Alex Williams, TfL’s Director of City Planning, said:
“Rapid charging points will play a key part in decarbonising transport and the shift to cleaner vehicles. To help drivers make the switch from older, more polluting vehicles to electric, they need the confidence that plugging in will be convenient and hassle free. We have hit our target of 300 rapid charge points, which along with the capital’s extensive wider network, make London a city that is showing bold leadership on the global issue of cleaning up toxic air.
“As set out in the Mayor’s Electric Vehicle Infrastructure Delivery Plan, we know that demand for places to charge is going to ramp up in the next few years. We will be working closely with the Government and London’s boroughs to ensure that everyone has access to the charging points they need to turbo charge this green revolution.”
Rachel Muncrief, Deputy Director, International Council on Clean Transportation, said:
“London’s comprehensive electric vehicle support policies – from the ULEZ and planned Zero Emission Zones to electrifying its black cabs and the innovative Go Ultra Low City Schemes – have made London an example for other cities across Europe and the world.

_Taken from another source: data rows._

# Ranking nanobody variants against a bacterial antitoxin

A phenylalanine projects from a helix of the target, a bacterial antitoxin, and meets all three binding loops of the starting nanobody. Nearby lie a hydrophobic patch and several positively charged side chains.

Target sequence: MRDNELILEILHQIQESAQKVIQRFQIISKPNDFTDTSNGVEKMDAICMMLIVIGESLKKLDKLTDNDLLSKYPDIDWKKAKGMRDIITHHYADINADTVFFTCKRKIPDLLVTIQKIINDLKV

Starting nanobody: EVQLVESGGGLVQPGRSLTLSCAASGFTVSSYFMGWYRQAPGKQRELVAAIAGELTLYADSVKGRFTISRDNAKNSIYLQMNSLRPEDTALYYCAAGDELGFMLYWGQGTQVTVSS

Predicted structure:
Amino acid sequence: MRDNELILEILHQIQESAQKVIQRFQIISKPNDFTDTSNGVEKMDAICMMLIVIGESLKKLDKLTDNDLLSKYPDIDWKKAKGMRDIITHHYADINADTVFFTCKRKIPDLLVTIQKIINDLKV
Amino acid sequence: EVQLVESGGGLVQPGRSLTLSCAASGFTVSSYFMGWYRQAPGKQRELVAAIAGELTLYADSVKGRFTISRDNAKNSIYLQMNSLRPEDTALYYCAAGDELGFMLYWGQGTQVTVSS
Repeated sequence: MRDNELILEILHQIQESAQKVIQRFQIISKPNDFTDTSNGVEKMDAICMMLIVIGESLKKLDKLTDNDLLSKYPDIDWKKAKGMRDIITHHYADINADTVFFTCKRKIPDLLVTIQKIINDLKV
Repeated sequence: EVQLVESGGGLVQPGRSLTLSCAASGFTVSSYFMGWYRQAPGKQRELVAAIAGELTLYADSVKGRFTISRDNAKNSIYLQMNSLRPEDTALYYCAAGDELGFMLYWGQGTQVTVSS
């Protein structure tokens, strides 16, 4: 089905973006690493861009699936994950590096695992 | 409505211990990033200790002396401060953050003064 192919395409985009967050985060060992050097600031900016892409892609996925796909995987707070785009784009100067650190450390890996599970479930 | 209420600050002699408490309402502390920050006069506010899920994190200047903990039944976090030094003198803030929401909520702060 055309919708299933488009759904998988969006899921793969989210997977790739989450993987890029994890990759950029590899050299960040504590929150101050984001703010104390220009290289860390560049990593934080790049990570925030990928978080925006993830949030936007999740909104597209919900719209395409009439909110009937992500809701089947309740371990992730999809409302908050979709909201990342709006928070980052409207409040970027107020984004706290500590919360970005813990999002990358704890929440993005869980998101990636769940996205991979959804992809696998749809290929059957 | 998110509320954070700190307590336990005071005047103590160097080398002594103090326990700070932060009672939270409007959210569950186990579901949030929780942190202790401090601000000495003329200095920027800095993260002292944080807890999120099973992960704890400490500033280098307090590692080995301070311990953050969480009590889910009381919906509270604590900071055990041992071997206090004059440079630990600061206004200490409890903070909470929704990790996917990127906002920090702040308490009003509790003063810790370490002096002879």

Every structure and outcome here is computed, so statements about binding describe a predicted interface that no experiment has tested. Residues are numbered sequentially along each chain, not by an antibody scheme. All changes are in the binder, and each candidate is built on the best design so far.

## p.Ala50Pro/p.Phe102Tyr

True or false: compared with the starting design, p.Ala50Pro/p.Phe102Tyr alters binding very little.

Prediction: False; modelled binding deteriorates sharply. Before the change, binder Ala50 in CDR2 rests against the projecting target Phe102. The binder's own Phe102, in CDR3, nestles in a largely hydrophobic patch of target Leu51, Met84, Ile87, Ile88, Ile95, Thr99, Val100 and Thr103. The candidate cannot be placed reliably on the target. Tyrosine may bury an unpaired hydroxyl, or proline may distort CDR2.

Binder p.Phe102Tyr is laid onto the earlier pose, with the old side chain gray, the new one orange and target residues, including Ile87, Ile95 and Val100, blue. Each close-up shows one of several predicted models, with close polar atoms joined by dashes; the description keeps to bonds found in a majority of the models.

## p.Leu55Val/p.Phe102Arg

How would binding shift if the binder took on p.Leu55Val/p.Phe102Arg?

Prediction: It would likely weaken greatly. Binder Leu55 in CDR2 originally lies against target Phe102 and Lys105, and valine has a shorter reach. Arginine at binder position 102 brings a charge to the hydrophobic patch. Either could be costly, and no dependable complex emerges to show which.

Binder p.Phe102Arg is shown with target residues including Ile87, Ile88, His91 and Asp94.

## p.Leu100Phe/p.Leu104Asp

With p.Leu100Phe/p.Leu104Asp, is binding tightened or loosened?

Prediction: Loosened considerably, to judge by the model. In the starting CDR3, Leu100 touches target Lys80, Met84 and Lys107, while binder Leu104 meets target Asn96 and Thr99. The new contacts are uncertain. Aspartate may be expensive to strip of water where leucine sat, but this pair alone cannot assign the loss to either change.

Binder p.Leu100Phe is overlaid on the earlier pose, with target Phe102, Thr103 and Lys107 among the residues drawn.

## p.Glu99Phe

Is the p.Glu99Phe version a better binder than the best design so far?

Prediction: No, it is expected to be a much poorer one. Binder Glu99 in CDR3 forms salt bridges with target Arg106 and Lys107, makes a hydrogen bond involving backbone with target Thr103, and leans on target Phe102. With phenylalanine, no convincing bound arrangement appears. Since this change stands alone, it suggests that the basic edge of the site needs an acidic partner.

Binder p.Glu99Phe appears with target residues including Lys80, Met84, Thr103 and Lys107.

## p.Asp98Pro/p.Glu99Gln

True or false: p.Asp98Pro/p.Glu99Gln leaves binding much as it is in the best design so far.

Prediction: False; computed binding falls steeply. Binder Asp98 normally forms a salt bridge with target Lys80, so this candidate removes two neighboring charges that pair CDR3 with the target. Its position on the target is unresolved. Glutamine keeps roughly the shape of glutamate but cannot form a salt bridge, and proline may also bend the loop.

This milestone shows that London is committed to overcoming the charging infrastructure challenge and unlocking a broad transition to electric vehicles, bringing major benefits for air quality and the climate.”
Daniel Firth, Transport and Urban Planning Programme Director, C40 Cities, said:
"London is a true global leader on climate action, as is demonstrated by this fast and effective roll-out of rapid charging infrastructure across the city. Easy access to charging points is critical to achieve a future where zero emission vehicles are the norm.
“We congratulate Mayor Sadiq Khan and TfL on achieving this milestone, and the continued efforts to reduce emissions in the city and make London’s air safer to breathe for all. Today’s announcement is a prime example of how cities like London are driving forward urgent solutions to the climate crisis, towards a zero-emission future."